Mycobacteria are present in a wide range of environments. They contain characteristic complex mixtures of mycolic acids in the cell wall together with other lipids. The high resistance of mycobacteria to the majority of antibiotics, therapeutic agents and disinfectants is thought to be related to the unique structure of the mycobacterial cell wall. Mycolic acids are high molecular weight a-alkyl-branched ß-hydroxy long chain fatty acids (60-90 carbon atoms). Different species of Mycobacteria may produce different classes of mycolic acids including a-, methoxy, keto, and wax ester mycolic acids, each present as mixtures of homologues. These may contain different functional groups such as ester, keto, methoxy, hydroxyl, and alkene.
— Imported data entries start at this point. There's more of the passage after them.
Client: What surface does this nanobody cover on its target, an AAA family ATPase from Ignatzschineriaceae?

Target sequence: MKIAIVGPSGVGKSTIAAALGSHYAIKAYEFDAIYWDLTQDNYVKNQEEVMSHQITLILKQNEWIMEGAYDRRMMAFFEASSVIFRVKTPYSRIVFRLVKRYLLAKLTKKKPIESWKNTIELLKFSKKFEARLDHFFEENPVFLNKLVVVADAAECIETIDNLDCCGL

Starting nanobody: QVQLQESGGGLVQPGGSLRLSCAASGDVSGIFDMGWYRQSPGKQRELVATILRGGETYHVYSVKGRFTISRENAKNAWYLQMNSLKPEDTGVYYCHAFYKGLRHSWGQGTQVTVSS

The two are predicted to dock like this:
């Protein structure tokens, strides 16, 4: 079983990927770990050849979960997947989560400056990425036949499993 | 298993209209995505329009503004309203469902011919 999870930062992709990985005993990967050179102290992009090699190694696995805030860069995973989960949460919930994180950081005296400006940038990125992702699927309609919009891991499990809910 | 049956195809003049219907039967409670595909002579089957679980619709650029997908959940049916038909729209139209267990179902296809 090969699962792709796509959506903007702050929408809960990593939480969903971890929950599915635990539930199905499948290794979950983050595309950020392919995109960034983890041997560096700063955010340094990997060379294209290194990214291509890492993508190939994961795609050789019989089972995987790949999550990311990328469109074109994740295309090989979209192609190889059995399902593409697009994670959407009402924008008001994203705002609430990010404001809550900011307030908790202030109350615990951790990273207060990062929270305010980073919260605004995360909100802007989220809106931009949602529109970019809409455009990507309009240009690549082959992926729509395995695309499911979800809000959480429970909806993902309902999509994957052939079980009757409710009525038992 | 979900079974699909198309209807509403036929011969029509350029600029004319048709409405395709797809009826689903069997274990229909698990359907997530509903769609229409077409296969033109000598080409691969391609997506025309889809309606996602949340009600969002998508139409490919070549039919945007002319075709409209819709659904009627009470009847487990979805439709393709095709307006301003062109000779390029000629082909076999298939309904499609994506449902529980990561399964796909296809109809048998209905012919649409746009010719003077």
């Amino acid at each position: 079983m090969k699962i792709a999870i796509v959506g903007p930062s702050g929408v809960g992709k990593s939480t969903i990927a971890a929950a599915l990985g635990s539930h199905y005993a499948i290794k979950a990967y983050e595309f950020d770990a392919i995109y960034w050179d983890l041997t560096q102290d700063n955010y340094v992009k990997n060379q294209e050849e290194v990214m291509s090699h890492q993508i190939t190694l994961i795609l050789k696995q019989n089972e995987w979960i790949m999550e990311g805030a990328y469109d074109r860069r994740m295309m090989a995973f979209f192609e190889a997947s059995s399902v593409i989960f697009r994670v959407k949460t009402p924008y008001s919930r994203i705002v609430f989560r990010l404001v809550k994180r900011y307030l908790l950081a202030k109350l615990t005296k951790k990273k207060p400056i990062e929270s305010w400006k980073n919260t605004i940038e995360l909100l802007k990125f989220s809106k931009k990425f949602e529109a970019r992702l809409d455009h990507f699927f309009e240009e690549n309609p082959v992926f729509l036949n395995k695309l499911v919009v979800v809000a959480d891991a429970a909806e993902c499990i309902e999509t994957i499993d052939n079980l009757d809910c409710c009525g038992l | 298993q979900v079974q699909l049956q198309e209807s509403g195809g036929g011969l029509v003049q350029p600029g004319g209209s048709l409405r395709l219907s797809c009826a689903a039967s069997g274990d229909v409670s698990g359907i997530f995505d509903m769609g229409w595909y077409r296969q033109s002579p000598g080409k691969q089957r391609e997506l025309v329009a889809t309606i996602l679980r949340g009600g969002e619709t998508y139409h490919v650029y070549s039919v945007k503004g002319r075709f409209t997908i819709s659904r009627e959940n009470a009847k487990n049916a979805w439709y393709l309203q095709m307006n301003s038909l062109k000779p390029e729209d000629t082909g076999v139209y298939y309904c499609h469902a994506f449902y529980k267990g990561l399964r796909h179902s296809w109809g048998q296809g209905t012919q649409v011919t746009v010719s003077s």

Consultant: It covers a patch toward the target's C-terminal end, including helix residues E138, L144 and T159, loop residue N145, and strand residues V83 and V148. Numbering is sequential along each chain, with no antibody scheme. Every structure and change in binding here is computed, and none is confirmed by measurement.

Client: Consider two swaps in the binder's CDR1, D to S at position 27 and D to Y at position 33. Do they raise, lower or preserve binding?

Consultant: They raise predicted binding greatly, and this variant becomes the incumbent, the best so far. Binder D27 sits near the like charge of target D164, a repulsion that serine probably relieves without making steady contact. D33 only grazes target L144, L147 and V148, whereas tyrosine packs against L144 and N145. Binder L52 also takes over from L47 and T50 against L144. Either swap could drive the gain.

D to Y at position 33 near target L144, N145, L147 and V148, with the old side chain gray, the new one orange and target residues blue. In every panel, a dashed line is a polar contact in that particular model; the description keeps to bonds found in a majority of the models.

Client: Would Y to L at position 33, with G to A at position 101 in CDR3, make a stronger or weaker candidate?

The most reported lipids present in the cell wall are sugar esters, e.g mycolyl trehalose esters. These mycolic acids and mycolyl trehalose esters show very interesting toxic and immunological properties; these offer considerable potential for application in the detection, control, and treatment of mycobacterial infection, and also in developing sensors for detection of disease. This study will seek to explore these potentials. This project involved the synthesis of several mycolic acids, wax esters and trehalose esters. The biological activities of these synthetic compounds would be studied, particularly their suitability as specific antigens to detect mycobacterial infections in serodiagnostic assays. The objectives of the project are discussed in four parts.
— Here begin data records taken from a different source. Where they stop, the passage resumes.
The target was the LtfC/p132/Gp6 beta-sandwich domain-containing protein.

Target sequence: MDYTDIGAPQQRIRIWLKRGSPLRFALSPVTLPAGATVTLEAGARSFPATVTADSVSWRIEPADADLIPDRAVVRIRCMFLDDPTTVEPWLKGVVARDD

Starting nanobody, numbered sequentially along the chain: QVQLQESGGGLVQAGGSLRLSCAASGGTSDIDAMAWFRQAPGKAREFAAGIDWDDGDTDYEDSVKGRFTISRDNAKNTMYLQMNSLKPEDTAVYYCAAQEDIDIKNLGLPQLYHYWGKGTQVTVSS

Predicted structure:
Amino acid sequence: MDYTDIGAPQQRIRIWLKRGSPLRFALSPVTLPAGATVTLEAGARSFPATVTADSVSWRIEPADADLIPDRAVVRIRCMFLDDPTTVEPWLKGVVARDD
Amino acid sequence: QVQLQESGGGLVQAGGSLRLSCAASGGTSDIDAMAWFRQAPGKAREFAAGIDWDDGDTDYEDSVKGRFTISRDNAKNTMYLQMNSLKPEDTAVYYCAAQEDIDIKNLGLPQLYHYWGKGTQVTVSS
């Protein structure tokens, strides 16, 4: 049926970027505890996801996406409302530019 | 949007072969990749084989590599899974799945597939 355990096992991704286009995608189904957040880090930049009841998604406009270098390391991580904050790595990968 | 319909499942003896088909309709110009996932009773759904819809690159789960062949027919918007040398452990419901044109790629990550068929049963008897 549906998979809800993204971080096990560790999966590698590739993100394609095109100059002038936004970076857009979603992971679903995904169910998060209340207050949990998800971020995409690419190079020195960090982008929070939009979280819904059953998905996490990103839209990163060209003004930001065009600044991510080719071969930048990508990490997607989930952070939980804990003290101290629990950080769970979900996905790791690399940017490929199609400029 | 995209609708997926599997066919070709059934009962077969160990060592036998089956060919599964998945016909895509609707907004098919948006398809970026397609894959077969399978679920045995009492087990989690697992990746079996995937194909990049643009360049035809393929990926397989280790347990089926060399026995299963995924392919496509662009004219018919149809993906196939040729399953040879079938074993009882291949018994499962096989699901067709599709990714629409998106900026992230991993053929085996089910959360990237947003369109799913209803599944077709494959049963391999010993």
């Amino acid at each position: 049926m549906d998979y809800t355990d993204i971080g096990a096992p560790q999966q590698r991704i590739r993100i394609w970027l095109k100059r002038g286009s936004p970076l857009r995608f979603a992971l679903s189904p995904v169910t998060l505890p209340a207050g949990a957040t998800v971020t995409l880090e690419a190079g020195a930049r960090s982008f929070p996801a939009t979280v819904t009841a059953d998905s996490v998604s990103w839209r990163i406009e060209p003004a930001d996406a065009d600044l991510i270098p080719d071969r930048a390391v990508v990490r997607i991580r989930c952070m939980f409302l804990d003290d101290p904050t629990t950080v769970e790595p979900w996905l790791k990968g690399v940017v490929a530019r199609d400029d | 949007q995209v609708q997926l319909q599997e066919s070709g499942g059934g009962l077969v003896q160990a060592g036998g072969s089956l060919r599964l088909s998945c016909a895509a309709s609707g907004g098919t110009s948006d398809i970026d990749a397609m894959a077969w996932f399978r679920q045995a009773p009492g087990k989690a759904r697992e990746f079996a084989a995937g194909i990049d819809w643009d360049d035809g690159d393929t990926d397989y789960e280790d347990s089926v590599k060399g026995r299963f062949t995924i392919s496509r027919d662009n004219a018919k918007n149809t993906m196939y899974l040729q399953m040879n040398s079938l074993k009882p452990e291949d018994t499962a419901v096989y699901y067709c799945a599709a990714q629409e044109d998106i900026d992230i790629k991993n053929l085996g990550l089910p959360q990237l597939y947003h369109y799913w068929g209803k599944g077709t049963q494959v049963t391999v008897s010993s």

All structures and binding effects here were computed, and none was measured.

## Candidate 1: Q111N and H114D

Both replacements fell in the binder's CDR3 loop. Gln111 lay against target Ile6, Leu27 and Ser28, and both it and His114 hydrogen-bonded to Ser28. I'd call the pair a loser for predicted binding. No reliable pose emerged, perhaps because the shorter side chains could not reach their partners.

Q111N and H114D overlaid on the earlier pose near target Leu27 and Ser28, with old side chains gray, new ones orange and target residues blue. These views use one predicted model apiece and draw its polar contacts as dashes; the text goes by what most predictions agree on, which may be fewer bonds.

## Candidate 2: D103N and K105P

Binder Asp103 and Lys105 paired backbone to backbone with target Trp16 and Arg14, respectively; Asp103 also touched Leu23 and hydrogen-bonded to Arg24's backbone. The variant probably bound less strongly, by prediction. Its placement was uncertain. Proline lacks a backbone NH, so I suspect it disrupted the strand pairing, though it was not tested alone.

The first part of this project involved the first synthesis of wax ester (A) and its corresponding ω-carboxymycolic acid (B), one component of the complex mixture isolated from Mycobacterium avium. Once the synthesis had been optimised, synthesis of the wax ester (C) and its corresponding ω-carboxymycolic acid (D) were also achieved, the latter compounds being isolated from Mycobacterium gordonae. In addition the wax ester (E) was also prepared introducing longer chain lengths than the natural wax ester. This was to study whether or not the chain length has any effect on the biological activities.
The second part of this project involved the synthesis of novel tehalose esters of the above wax esters. Firstly, the syntheses of trehalose dimycolate (TDM) (F) and trehalose monomycolate (TMM) (G) of the M.avium wax ester were achieved successfully, followed by the synthesis ofTDM (H) and TMM (I) of the M. gordonae wax ester. In addition the syntheses of the trehalose esters of the non-natural wax ester (E) were also attempted, however only the TDM (J) was obtained. These wax esters and their corresponding trehalose esters would be used as a specific antigens to distinguish the M.avium or M.gordonae from M.tuberculosis specifically in serodiagnostic assays (ELISA).
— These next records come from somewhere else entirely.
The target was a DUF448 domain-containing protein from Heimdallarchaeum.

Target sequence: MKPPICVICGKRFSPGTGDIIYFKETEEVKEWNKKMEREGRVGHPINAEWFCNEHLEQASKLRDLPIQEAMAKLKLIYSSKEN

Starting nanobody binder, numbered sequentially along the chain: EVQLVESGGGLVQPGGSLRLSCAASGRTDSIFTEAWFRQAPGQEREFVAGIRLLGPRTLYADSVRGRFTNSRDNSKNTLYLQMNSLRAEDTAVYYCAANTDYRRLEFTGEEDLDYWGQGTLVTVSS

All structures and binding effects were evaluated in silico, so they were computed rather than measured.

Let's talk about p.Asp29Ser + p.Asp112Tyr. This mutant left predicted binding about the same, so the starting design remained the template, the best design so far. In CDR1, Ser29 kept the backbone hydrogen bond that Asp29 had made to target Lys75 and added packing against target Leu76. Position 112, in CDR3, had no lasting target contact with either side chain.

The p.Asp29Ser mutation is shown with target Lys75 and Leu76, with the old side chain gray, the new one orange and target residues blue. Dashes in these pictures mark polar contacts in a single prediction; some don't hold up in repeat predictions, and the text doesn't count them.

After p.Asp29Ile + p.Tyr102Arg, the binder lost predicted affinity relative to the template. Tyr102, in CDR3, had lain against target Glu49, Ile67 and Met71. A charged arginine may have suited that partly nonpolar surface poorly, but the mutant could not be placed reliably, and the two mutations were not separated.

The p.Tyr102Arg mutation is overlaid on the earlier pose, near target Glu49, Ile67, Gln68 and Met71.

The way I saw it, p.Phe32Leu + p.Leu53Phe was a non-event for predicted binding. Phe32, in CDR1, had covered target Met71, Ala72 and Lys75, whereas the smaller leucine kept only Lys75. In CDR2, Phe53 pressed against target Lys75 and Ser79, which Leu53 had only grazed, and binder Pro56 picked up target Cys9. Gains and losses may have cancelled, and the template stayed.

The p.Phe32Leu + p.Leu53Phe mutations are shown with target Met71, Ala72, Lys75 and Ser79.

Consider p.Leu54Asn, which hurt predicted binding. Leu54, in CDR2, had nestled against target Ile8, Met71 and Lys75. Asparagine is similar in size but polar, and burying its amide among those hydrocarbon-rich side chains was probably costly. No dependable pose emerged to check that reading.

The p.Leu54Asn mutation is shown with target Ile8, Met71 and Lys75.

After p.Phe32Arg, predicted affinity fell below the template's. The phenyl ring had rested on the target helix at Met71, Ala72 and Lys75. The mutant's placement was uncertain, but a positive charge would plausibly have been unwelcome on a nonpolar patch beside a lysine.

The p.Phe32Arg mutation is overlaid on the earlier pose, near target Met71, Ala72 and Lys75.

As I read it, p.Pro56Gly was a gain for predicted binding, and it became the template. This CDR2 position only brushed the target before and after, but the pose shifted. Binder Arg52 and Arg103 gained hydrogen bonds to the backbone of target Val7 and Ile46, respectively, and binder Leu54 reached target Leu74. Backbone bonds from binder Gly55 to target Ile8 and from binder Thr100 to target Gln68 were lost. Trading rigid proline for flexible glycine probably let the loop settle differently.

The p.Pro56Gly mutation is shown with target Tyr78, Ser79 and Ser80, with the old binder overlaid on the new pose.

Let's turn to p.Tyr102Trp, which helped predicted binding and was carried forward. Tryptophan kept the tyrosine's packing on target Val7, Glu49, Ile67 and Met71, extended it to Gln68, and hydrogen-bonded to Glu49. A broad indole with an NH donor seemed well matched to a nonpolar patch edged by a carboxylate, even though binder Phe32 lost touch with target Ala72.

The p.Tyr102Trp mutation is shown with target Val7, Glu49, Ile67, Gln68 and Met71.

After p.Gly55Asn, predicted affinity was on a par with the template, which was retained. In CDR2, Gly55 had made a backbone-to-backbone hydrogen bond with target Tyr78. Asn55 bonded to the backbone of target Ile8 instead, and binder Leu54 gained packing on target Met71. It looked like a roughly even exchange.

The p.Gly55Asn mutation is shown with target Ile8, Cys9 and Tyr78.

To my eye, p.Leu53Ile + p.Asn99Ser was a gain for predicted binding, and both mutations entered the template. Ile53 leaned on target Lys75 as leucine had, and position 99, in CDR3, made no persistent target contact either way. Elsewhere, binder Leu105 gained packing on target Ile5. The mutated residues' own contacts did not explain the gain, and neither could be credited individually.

The third part of this study involved the synthesis of diene and alkene mycolic acids (K) and (L), followed by the synthesis of their trehalose esters (M, N, 0, P). These compounds would be tested for their immunological properties (TNF-a cytokine stimulation), as well as the determination of their specificity and sensitivity in ELISA assays to detect mycobacterial infection.
The fourth part entailed the first synthesis of disulfide and thiol modified trehalose esters ( cord factors). This was attempted firstly, by synthesizing the simpler model disulfide trehalose esters (Q) and (R). After the success in making those model compounds, the disulfide trehalose ester of a-mycolic acid (S) and its corresponding thiol (T) were prepared successfully. These compounds were designed to be coated onto a gold surface or gold nanoparticles to form a self-assembled monolayers, and then used as specific antigens to bind with TB-antibodies for the early detection of TB in biosensors.